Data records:

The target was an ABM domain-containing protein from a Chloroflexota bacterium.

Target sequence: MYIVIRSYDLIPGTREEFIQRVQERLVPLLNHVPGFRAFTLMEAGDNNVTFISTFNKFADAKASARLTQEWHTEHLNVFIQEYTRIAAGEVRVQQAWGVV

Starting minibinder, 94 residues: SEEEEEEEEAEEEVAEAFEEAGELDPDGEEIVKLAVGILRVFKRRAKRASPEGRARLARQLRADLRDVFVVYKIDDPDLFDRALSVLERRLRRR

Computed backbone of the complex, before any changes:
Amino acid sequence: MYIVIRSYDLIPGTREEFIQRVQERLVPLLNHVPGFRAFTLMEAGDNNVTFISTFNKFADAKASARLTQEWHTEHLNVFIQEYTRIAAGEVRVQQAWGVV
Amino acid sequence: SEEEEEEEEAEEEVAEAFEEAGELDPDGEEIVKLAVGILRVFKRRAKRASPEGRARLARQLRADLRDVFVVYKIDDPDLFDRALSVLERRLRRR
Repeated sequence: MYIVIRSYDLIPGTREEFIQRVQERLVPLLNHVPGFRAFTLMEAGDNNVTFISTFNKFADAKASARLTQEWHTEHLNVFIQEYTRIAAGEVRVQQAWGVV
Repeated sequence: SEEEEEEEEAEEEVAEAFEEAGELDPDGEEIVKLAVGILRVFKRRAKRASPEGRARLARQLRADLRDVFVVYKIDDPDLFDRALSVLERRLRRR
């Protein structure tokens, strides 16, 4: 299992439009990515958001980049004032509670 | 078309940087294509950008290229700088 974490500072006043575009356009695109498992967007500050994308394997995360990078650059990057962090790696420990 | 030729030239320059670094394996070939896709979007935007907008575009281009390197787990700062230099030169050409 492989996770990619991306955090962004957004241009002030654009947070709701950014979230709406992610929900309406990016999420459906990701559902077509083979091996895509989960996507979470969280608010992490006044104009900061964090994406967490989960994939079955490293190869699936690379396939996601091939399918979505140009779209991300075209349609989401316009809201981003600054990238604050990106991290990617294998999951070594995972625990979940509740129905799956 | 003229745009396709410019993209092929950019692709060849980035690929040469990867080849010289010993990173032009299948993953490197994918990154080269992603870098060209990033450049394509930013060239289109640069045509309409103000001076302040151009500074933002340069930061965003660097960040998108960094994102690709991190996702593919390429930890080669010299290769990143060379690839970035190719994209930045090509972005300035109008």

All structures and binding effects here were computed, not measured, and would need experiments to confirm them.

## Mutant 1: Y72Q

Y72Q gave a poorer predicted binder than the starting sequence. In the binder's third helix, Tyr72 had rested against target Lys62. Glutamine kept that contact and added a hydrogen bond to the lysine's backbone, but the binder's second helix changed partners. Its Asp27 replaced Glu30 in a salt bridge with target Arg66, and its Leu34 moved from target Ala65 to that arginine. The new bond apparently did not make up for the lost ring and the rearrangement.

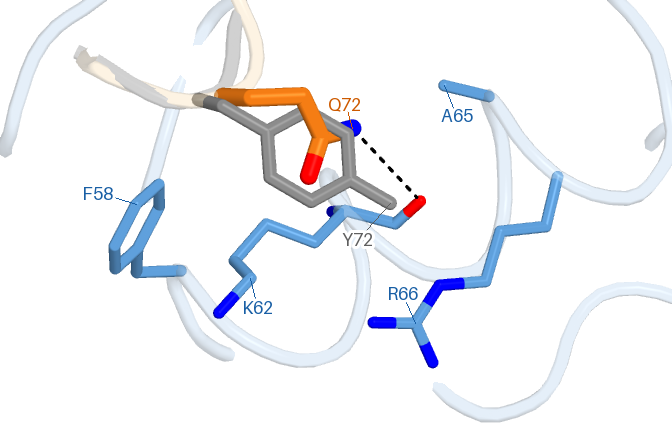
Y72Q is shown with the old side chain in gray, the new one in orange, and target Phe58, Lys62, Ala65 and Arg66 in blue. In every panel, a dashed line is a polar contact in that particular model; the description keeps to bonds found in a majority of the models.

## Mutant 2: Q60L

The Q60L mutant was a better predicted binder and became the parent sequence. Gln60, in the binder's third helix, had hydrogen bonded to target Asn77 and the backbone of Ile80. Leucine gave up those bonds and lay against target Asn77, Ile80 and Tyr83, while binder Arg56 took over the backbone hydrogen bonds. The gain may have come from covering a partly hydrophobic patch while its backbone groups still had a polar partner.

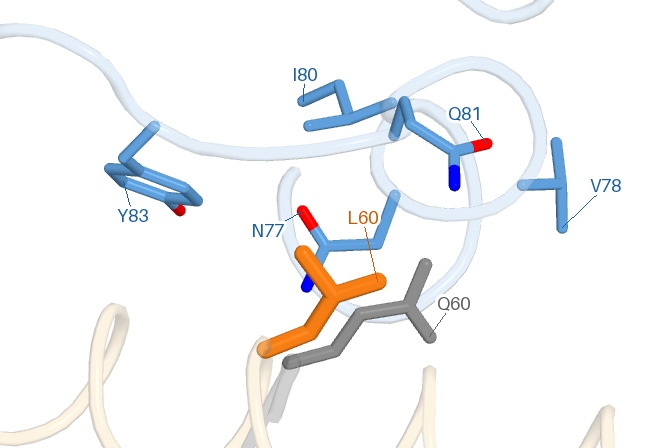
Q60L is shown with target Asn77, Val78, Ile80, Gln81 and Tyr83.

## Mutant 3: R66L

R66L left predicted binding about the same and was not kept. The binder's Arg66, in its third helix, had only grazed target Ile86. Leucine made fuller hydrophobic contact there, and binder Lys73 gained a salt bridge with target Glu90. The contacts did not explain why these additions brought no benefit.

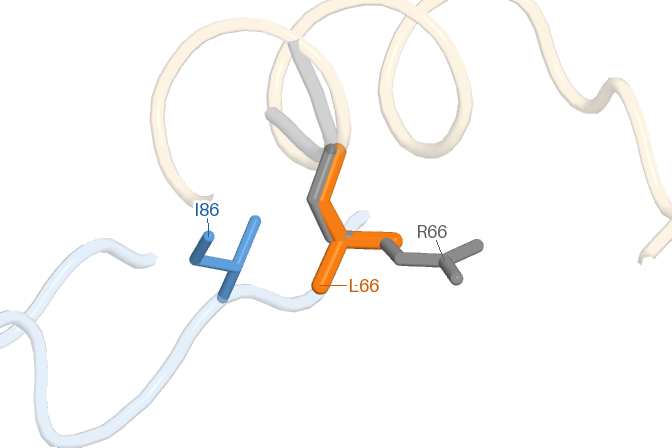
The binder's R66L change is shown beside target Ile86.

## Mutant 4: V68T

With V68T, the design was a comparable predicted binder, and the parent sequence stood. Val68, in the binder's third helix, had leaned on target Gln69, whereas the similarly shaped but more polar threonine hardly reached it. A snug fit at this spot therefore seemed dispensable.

> _Exercise_:
Among the entries above, some lines may hold the string "shown". State how many, and give nothing but the number.

> _Solution to this problem_:
3